Nothing should appear in the answer except the lines below from the line containing "Interviewer: Binder E55" through the line containing "Interviewer: Binder F16", copied exactly, with pictures left out.

=== Records provided ===

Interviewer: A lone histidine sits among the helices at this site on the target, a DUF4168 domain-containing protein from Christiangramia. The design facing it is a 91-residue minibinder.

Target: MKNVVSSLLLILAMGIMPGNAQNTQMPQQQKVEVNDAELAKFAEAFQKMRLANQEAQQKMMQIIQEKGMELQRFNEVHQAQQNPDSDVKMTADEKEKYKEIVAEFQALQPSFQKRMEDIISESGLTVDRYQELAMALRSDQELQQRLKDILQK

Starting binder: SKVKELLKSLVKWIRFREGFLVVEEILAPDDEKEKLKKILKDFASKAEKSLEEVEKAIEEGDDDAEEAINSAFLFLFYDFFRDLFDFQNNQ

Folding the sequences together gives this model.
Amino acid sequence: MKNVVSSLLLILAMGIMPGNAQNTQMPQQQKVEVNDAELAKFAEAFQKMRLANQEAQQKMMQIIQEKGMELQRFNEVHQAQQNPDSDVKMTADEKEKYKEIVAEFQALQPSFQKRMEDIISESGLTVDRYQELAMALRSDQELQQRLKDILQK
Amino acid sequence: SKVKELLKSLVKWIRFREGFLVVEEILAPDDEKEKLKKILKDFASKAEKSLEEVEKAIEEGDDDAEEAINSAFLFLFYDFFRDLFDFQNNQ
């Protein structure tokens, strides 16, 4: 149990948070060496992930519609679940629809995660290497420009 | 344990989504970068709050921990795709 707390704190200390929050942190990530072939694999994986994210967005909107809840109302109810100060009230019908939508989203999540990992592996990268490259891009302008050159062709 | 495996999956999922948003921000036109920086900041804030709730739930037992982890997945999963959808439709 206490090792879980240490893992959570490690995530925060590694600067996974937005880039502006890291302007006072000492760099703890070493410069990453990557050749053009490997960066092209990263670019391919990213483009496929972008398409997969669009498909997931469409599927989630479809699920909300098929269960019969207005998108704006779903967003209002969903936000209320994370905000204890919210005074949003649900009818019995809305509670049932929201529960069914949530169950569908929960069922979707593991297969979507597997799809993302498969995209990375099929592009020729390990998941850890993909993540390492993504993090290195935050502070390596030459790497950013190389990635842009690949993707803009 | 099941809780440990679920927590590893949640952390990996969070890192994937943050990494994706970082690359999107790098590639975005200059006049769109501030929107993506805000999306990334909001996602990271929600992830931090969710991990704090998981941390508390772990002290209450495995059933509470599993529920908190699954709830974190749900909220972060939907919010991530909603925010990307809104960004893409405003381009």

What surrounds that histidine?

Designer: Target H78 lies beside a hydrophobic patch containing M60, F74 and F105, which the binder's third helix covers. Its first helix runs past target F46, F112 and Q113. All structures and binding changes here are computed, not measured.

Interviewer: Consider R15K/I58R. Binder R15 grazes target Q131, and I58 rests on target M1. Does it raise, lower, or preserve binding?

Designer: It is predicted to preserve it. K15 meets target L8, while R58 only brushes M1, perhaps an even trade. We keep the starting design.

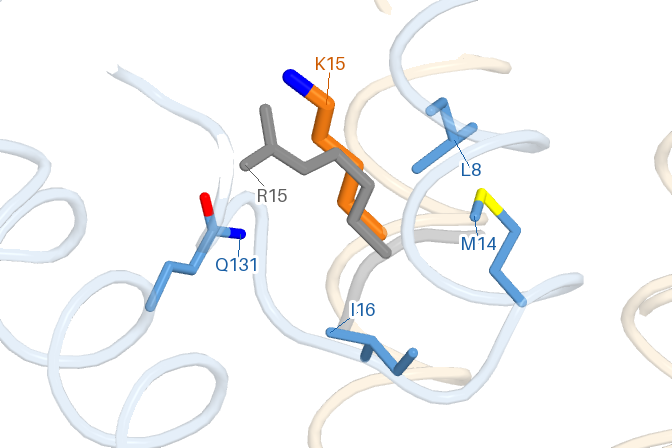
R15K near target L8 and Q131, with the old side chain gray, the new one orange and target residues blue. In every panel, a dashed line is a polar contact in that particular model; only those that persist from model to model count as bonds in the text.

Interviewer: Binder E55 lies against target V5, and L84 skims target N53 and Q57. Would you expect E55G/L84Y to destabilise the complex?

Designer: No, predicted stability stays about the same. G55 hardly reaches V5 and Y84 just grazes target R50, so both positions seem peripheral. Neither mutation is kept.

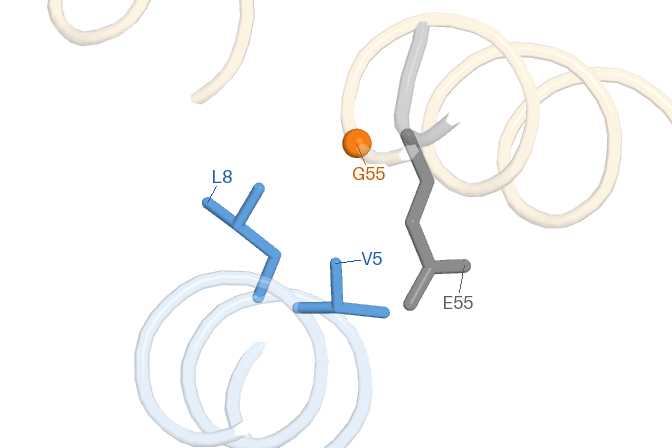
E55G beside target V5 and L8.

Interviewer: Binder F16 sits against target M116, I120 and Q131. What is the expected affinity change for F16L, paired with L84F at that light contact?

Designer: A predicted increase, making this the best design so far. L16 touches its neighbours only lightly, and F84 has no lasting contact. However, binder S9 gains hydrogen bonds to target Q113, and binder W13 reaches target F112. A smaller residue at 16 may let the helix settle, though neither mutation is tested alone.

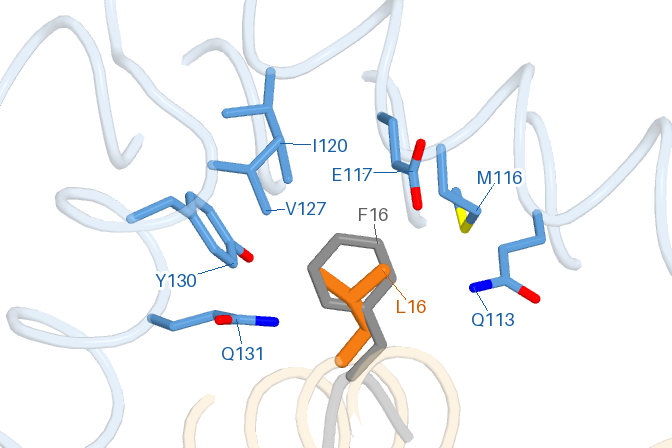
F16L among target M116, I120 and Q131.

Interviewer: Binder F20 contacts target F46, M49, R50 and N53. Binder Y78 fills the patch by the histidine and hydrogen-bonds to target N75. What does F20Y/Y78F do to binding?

===

Expected output:
Interviewer: Binder E55 lies against target V5, and L84 skims target N53 and Q57. Would you expect E55G/L84Y to destabilise the complex?

Designer: No, predicted stability stays about the same. G55 hardly reaches V5 and Y84 just grazes target R50, so both positions seem peripheral. Neither mutation is kept.

E55G beside target V5 and L8.

Interviewer: Binder F16 sits against target M116, I120 and Q131. What is the expected affinity change for F16L, paired with L84F at that light contact?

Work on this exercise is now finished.